Î # Push 0 and the input-string
 ü) # Create all pairs of the (implicit) input-string
 # (which will be [] if the input-string is of length 0 or 1)
 # i.e. "ab d" → ["a","b"],["b"," "],[" ","d"]]
 v # Loop over these pairs `y`:
 •δ'ā∍ë*8U¾Ã• '# Push compressed integer 307264255556527588774514
 ₂в # Converted to Base-26 as list: [7,1,5,1,8,0,10,8,24,9,18,6,17,7,16,7,20]
 45+ # Add 45 to each: [52,46,50,46,53,45,55,53,69,54,63,51,62,52,61,52,65]
 2ô # Split into parts of size 2: [[52,46],[50,46],[53,45],[55,53],[69,54],[63,51],[62,52],[61,52],[65]]
 9Ý # Push list [0,1,2,3,4,5,6,7,8,9]
 À # Rotate it once to [1,2,3,4,5,6,7,8,9,0]
 žV # Push builtin ["qwertyuiop","asdfghjkl","zxcvbnm"]
 €S # Convert each to a list of characters
 ζ # Zip/transpose; swapping rows/columns, with space as default filler:
 # [["q","a","z"],["w","s","x"],["e","d","c"],["r","f","v"],["t","g","b"],["y","h","n"],["u","j","m"],["i","k"," "],["o","l"," "],["p"," "," "]]
 ‚ø # Pair it with the digit list, and zip/transpose again
 ˜ # Then flatten this entire list:
 # ["1","q","a","z","2","w","s","x","3","e","d","c","4","r","f","v","5","t","g","b","6","y","h","n","7","u","j","m","8","i","k"," ","9","o","l"," ","0","p"," "," "]
 ð",.;'"S.;
 # Replace the four spaces with [",", ".", ";", "'"] in order
 yk # Get the indices of the characters in the pair `y` in this list
 # i.e. ["b"," "] → [19,-1]
 4/ # Divide both by 4
 # i.e. [19,-1] → [4.75,-0.25]
 ï # Floor the decimals to integers
 # i.e. [4.75,-0.25] → [4,-1]
 D3›- # If an index is larger than 3: decrease it by 1
 # i.e. [4,-1] → [3,-1]
 D4›- # If an index is now larger than 4: decrease it by 1 again
 D ‚ # Pair it with the original index
 # i.e. [[19,-1],[3,-1]]
 © # And save it in the register (without popping)
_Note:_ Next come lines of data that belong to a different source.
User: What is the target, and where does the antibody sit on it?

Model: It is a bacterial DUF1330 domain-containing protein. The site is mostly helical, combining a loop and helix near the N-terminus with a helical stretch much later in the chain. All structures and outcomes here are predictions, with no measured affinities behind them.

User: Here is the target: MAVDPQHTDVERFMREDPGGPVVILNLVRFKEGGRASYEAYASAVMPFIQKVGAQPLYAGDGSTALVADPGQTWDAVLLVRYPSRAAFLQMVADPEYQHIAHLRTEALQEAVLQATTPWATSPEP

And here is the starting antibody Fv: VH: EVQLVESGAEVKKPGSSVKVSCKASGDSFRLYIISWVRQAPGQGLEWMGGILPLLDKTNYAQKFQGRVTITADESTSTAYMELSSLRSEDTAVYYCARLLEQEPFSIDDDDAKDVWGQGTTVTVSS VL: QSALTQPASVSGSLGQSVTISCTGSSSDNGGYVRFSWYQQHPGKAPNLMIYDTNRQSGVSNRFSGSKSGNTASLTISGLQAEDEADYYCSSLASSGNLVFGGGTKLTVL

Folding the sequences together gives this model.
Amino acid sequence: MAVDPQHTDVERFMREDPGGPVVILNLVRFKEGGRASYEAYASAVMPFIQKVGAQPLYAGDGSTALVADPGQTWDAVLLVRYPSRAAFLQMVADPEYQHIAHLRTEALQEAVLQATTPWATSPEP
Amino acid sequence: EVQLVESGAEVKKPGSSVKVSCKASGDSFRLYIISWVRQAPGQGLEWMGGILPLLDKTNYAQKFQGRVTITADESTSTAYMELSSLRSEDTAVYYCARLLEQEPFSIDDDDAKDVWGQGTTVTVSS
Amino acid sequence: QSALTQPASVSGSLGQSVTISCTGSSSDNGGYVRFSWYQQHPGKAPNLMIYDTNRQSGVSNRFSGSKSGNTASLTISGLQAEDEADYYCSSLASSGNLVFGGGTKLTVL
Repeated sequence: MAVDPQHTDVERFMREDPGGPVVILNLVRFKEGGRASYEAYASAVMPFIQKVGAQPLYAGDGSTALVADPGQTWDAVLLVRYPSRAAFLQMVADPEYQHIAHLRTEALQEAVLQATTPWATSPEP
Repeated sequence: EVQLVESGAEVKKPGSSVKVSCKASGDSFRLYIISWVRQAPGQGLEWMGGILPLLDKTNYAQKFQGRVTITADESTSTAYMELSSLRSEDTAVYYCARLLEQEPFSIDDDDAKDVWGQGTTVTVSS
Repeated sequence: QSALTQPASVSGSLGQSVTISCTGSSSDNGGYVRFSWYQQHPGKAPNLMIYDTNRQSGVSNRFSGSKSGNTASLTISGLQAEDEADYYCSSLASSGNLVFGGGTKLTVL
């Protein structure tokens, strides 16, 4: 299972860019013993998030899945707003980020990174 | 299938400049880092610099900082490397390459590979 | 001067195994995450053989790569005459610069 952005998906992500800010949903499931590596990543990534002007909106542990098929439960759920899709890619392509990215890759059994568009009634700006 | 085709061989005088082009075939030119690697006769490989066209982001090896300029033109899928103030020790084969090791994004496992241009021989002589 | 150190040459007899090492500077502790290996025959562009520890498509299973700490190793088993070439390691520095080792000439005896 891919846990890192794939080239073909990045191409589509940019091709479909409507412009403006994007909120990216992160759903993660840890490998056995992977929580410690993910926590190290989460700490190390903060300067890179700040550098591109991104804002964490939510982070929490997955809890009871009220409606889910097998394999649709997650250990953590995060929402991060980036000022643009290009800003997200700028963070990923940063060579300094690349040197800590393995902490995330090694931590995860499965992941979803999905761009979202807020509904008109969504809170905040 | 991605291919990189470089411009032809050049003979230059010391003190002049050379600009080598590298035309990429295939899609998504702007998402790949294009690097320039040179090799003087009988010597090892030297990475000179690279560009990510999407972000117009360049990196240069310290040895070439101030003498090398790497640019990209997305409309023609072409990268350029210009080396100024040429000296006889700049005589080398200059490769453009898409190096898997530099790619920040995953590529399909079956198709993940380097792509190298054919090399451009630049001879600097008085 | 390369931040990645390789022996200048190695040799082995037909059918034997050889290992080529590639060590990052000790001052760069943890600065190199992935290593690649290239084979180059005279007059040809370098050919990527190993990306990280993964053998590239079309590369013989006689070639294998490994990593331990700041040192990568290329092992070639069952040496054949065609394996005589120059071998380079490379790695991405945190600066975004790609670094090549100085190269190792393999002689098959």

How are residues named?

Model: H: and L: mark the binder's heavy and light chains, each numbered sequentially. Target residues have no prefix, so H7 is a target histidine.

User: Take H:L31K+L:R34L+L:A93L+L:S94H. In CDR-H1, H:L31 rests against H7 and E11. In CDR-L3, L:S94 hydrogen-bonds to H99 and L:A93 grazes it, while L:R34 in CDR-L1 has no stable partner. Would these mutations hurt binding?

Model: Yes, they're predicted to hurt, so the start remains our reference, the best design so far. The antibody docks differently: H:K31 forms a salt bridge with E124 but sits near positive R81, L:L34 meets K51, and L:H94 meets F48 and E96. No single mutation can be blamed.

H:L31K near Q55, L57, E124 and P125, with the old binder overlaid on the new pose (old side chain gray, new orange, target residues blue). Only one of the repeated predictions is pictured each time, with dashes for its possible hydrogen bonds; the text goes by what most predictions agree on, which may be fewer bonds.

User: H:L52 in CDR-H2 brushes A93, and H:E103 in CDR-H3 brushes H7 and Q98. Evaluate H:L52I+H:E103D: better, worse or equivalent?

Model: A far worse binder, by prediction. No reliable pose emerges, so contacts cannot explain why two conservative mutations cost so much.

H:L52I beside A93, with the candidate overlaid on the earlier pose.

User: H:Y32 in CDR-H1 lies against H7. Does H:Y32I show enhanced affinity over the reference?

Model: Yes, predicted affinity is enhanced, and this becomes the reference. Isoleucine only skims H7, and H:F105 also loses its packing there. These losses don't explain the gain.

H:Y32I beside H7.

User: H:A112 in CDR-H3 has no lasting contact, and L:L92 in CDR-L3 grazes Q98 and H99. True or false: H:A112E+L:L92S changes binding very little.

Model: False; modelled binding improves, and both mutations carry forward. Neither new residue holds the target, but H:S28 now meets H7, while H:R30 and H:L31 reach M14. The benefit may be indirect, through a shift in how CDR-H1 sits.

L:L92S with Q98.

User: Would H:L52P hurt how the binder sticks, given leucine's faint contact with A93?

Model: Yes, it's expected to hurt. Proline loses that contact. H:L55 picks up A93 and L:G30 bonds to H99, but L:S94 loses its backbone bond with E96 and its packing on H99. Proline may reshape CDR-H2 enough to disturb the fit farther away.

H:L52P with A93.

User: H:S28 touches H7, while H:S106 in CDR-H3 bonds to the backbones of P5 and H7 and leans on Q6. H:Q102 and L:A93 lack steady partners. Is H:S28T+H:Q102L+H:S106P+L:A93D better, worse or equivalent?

 θè # Then use the last of the two to index into the list of pairs
 # i.e. [3,-1] → [[55,53],[65]]
 ®€Ë # Check for each pair in the register if they're equal
 # i.e. [[19,-1],[3,-1]] → [0,0]
 O # Take the sum of that
 U # And pop and store it in variable `X`
 ε } # Map the pairs in the list to:
 Xè # The `X`'th value in the pair
 # i.e. [[55,53],[65]] and `X`=0 → [55,65]
 T/ # Divide each by 10
 # i.e. [55,65] → [5.5,6.5]
 z # And take 1/value for each
 # i.e. [5.5,6.5] → [0.181...,0.153...]
 X_i # If variable `X` was 0:
 O # Take the sum of these decimal values
 # i.e. [0.181...,0.153...] → 0.335...
 3*8/ # Multiply it by 3, and then divide it by 8
 # i.e. 0.335... → 0.125...
 ë # Else:
 θ # Pop the pair of decimal values, and only leave the last one
 ] # Close both the if-else statement and the loop
 O # And take the sum of the stack
 # (which is output implicitly as result)

See this 05AB1E tip of mine (sections How to compress large integers? and How to compress integer lists?) to understand why •δ'ā∍ë*8U¾Ã• is 307264255556527588774514 and •δ'ā∍ë*8U¾Ã•₂в is [7,1,5,1,8,0,10,8,24,9,18,6,17,7,16,7,20].